Kirtivarman II was plagued by intense outside pressure: by the Pandays under Rajasimha in the south, and Rashtrakutas under Dantidurga in the north. Dantidurga managed to wrest control of the northern provinces of the Chalukyan kingdom, he also completely surrounded the Chalukya in the east and the south by conquering the Telugu provinces, Kalinga and Kosala kingdoms. Dantidurga also went into an alliance with the Pallava Nandivarman II. Thus isolated, Kirtivarman could not turn to any direction for help.

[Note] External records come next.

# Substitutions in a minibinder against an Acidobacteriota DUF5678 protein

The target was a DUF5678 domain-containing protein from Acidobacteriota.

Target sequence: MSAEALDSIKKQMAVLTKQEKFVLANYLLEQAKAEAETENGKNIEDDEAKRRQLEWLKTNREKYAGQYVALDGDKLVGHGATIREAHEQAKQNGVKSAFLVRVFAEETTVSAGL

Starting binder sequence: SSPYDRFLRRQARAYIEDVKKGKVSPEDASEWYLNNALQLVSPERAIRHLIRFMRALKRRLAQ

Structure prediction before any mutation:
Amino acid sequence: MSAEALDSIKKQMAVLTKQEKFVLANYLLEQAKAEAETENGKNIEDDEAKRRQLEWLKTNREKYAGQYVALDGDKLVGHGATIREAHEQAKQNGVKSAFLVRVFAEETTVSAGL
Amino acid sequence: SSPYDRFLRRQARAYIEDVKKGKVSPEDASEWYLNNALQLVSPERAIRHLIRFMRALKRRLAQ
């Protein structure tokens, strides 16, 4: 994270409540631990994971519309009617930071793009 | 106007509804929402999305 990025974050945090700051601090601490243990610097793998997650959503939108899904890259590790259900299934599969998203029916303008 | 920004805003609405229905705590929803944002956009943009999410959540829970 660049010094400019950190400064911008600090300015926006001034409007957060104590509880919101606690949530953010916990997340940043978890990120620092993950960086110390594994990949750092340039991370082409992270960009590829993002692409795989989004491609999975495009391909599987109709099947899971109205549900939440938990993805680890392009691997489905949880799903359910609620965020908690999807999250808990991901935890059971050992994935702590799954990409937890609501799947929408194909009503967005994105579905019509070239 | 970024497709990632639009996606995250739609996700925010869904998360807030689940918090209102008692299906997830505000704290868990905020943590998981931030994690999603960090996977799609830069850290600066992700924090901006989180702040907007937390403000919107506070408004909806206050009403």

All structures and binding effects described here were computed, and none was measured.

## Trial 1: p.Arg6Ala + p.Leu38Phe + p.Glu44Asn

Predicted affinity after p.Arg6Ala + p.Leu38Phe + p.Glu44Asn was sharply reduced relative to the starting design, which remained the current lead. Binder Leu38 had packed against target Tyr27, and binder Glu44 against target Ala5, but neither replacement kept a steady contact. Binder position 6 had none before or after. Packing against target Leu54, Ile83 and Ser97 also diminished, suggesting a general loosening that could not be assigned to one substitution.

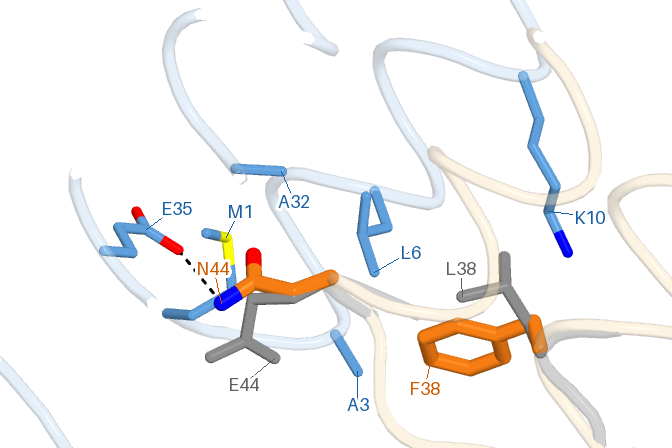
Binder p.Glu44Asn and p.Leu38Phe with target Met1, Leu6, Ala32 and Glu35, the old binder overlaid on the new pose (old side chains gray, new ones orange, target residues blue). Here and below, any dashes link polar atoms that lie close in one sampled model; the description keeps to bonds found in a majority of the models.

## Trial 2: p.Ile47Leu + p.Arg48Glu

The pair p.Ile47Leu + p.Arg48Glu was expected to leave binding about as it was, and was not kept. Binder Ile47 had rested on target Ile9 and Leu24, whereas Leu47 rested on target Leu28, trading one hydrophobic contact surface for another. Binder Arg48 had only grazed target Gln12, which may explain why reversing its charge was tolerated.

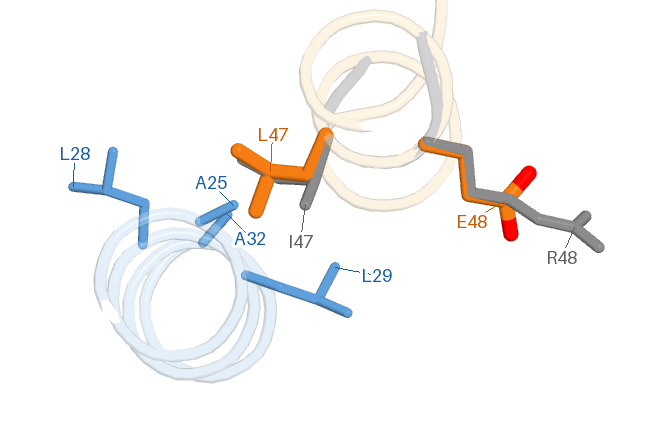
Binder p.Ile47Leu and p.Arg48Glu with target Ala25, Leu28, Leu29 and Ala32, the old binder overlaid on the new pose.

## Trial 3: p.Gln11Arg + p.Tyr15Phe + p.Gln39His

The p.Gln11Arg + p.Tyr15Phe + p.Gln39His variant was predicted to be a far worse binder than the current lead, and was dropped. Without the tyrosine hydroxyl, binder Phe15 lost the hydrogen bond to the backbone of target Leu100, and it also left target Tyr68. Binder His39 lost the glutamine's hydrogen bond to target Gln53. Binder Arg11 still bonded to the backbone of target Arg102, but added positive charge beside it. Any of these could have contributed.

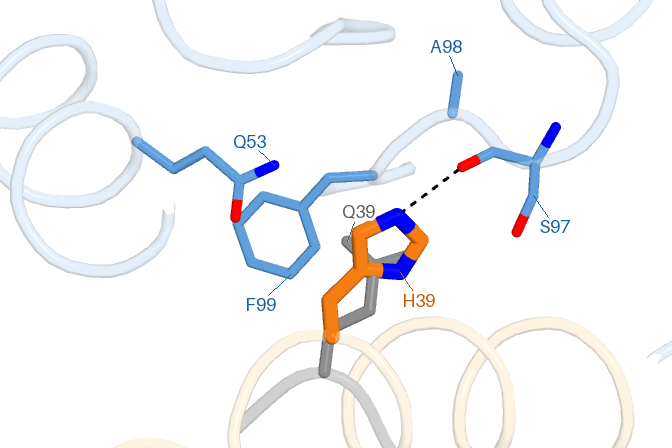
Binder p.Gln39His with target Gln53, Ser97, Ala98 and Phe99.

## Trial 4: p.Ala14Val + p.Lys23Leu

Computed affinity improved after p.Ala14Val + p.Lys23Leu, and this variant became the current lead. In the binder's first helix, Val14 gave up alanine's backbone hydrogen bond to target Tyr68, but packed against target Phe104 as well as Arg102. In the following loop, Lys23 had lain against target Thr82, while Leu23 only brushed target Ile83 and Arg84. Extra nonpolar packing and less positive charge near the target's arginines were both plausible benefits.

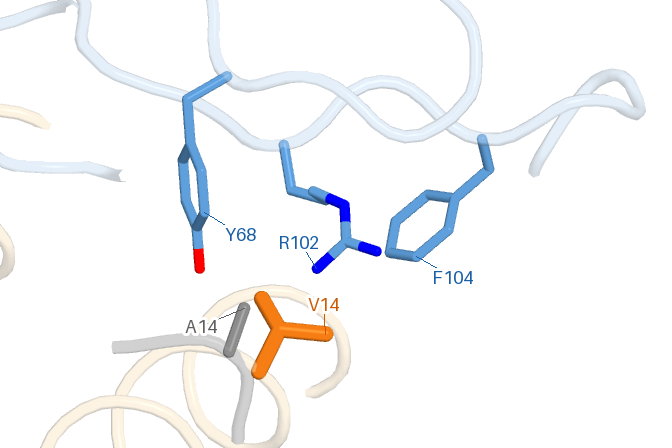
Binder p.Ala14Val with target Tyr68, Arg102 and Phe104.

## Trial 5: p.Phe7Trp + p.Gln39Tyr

In 750, the Chalukyas conceded their southern provinces to Rajasimha in a huge defeat at Veṇbai. The final assault on Kirtivarman came in 752 and completely overwhelmed the Chalukyan kingdom.

Kirtivarman II was the last king of the Badami dynasty.

==Vijayaditya II==

Vijayaditya II (born c. 738 CE), son of Kirtivarman II, was crown prince of the Badami Chalukya dynasty until its destruction in 753 by the Rashtrakutas. The young prince narrowly escaped a grim fate at Vātāpi (Badami) by fleeing south.

At a young age, Vijayaditya II married a princess from the neighboring Ganga kingdom, a subordinate kingdom to the southwest. When Dantidurga's army reached Vātāpi in 753, Vijayaditya II and his wife escaped the bloodshed by fleeing to Ganga territory, where he lived for many years by the grace of the Ganga king Sripurusha. He departed on a journey north in 774 CE, after which his whereabouts are unknown.

Vijayaditya II's descendant, Tailapa II, would go on some 220 years later to found the Western Chalukya Empire, reviving the lost dynasty in 973.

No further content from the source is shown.